Segment Start: Entries shown
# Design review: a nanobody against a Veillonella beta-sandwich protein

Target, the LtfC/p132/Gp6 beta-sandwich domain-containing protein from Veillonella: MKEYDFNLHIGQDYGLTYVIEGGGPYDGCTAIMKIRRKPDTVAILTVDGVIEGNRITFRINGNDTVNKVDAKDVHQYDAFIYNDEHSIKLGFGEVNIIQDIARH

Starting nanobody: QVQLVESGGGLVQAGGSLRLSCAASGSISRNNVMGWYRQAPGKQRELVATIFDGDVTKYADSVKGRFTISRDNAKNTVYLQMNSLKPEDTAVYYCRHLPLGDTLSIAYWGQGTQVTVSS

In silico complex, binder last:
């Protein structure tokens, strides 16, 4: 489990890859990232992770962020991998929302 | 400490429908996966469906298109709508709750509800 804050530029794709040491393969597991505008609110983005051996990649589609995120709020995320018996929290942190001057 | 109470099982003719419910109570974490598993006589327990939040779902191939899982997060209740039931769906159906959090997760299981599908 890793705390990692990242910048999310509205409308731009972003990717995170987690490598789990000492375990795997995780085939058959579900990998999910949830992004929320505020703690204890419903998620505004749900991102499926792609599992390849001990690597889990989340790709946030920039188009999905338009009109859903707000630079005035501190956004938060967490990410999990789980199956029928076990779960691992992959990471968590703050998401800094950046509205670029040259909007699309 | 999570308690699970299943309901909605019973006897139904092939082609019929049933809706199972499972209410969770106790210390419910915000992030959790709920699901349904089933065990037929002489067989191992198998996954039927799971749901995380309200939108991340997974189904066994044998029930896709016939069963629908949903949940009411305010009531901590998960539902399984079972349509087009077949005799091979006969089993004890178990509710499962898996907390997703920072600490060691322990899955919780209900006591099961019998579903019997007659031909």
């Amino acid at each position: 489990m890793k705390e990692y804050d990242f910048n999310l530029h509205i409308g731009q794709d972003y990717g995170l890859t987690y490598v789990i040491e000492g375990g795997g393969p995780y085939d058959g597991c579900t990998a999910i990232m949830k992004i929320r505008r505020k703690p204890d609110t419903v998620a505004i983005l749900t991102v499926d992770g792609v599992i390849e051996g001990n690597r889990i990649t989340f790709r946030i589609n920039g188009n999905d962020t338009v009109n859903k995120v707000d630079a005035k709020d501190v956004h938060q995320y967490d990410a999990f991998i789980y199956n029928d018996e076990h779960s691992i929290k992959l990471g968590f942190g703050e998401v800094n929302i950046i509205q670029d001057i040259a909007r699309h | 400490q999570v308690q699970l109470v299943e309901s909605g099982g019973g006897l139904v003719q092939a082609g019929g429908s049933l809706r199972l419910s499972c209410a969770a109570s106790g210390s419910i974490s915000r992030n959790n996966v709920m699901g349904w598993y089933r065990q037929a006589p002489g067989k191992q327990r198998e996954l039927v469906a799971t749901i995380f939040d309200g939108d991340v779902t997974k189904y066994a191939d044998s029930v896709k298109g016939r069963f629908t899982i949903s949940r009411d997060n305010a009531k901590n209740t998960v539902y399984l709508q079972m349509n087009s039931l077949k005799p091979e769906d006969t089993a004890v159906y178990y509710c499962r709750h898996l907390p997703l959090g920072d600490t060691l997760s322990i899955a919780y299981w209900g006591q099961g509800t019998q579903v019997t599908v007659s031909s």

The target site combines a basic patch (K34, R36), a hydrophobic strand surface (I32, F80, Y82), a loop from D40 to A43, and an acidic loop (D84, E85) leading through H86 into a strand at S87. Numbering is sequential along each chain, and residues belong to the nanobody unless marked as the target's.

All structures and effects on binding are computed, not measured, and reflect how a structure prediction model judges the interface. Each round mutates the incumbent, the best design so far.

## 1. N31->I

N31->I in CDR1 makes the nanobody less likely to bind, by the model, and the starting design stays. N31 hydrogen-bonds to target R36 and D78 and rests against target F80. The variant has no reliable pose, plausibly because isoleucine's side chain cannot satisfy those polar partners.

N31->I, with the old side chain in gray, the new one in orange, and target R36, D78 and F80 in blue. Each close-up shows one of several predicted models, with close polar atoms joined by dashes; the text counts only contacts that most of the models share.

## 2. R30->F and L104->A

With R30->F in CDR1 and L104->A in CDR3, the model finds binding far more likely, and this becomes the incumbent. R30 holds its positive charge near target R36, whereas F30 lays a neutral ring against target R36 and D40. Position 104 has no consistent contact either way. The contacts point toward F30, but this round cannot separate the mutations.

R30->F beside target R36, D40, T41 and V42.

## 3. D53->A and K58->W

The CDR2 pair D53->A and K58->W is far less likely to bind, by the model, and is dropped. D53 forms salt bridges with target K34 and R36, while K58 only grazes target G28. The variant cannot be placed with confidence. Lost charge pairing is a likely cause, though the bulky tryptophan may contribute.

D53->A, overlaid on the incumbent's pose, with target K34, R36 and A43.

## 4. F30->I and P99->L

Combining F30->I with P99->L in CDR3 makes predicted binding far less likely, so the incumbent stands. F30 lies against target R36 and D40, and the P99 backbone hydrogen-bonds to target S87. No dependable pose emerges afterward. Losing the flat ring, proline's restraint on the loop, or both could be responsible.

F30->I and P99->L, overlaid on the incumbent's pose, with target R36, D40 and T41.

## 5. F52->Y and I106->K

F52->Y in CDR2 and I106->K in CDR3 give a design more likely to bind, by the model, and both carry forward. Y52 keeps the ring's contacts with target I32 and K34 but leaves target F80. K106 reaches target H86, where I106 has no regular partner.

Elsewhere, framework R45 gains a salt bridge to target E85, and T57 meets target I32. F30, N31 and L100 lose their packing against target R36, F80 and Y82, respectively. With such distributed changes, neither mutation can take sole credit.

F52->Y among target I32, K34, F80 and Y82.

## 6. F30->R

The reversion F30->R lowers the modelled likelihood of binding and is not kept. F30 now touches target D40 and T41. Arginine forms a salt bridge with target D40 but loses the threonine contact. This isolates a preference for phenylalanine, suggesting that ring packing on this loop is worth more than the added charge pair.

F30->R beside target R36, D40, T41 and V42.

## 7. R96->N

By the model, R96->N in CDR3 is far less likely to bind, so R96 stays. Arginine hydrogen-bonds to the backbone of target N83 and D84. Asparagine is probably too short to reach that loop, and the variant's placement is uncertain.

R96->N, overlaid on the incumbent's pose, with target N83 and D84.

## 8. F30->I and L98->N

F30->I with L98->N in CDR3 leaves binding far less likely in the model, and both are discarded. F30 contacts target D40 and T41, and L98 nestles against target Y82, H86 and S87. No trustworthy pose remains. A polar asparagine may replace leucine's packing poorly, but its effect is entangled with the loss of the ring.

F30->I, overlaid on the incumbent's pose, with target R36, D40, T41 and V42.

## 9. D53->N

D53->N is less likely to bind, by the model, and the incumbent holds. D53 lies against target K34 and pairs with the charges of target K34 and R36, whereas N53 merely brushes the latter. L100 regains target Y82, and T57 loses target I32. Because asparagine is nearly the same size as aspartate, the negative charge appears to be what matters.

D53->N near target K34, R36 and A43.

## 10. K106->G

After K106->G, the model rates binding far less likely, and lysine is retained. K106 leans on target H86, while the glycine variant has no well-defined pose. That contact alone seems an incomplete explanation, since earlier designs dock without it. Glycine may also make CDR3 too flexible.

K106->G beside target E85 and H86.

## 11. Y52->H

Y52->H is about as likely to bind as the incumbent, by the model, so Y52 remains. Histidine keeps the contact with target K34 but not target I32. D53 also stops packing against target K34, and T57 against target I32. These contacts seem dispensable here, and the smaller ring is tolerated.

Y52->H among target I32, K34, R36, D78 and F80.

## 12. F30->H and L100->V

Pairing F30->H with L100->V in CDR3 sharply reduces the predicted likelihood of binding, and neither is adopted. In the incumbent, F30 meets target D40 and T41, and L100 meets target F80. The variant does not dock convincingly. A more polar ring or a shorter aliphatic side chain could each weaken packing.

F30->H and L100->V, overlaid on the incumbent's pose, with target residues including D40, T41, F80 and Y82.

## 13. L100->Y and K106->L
Segment End: Entries shown
[What the task asks]:
Set down, exactly as they appear, the lines above from the first one to the line that holds "In silico complex, binder", both included, please, and no others.

[Solution to this task]:
# Design review: a nanobody against a Veillonella beta-sandwich protein

Target, the LtfC/p132/Gp6 beta-sandwich domain-containing protein from Veillonella: MKEYDFNLHIGQDYGLTYVIEGGGPYDGCTAIMKIRRKPDTVAILTVDGVIEGNRITFRINGNDTVNKVDAKDVHQYDAFIYNDEHSIKLGFGEVNIIQDIARH

Starting nanobody: QVQLVESGGGLVQAGGSLRLSCAASGSISRNNVMGWYRQAPGKQRELVATIFDGDVTKYADSVKGRFTISRDNAKNTVYLQMNSLKPEDTAVYYCRHLPLGDTLSIAYWGQGTQVTVSS

In silico complex, binder last:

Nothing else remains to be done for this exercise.